Slope                   EQU     10
Y_Intercept             EQU     5

; Declare and initialize the X and Y values.

        VARIABLE        X = 0, Y = Line( X )

; Generate values until the maximum Y value is
; reached or the device is filled up.

        WHILE (Y <= MAX_VALUE) && ($ <= _24LCS21)
           DW   Y
X = X + 1
Y = Line( X )
        ENDW

;-------------------------------------------------
; Perform some checking based on the line data
; generated above.

; If the device filled up before the end of the
; line was reached, generate an error. Otherwise,
; if the device is almost out of room, generate a
; message.

        IF (Y < MAX_VALUE)
           ERROR        "Device is full."
        ELSE
           IF (($+10) > _24LCS21)
              MESSG     "Device is nearly full."
           ENDIF
        ENDIF

;-------------------------------------------------
; Fill the rest of the device with zeroes.
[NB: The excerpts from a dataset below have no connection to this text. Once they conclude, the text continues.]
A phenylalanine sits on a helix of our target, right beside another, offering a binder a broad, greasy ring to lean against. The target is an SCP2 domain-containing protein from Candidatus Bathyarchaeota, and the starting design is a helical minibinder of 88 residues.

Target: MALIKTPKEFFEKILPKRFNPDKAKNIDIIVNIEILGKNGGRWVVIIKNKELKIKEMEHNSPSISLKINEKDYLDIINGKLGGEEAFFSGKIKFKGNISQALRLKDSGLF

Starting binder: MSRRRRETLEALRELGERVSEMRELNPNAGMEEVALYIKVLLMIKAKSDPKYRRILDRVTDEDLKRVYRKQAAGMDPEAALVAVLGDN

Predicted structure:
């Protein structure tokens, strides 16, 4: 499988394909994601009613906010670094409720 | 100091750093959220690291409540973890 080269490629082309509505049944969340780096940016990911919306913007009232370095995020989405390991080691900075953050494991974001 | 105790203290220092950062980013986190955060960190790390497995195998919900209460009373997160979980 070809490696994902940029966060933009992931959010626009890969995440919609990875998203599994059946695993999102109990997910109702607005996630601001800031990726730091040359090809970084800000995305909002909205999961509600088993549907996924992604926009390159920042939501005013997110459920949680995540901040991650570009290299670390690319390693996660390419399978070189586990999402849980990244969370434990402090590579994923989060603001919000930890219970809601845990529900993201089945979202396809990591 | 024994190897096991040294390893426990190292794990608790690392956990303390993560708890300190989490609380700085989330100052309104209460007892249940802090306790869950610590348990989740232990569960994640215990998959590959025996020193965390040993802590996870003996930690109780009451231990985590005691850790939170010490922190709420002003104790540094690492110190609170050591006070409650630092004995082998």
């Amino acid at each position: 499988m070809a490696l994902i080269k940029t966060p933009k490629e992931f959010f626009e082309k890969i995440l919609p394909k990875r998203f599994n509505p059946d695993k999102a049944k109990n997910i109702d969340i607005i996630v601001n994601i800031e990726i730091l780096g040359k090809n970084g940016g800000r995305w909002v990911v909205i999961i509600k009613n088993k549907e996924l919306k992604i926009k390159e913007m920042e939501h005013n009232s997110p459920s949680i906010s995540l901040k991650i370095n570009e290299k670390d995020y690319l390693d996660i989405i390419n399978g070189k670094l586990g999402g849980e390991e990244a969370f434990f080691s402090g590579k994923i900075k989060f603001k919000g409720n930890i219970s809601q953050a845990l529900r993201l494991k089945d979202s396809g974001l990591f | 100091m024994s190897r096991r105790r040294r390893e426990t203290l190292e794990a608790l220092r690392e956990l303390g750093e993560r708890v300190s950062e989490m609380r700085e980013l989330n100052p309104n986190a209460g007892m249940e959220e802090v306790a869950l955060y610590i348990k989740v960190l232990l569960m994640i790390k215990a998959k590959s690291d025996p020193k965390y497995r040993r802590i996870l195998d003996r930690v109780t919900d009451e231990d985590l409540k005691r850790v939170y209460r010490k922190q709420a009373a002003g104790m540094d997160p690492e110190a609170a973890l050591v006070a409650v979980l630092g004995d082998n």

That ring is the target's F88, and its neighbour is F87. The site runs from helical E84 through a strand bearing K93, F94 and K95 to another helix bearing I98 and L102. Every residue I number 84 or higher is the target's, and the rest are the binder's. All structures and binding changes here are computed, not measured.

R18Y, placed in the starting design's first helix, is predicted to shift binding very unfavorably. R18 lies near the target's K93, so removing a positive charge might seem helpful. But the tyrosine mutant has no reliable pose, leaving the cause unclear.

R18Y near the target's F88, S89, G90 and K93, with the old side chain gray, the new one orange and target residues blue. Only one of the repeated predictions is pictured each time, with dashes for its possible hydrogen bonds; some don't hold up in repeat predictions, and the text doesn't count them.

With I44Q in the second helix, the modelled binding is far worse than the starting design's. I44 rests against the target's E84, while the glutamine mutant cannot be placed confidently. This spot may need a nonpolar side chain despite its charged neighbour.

        FILL    0, _24LCS21 - $ + 1

        END
CLRW COMMAND:

The CLRW encoding was changed on all 14-bit core devices from 0x0100 to 0x0103 (v1.40 and later). This will not affect the expected operation of the instruction, but it will change the value for the instruction in the hex file and therefore the checksum.

WARNING MESSAGE:

The text for Message #302 was modified to explain more clearly that bank indication bits are stripped when assembling instructions that access file registers. The appropriate bank must be selected by the appropriate bank selection bits. For example, 14-bit core devices contain the lower seven bits of the file register address in the opcode, with two bank selection bits in the STATUS register. The message was changed from:

        Argument out of range. Least significant bits used.
to:
        Register in operand not in bank 0. Ensure that bank bits are correct.
END DIRECTIVE:

Take care to not use the END directive in a macro. If the END directive is encountered in a macro, it can cause the assembler to loop indefinitely. Macros should be terminated with the ENDM directive.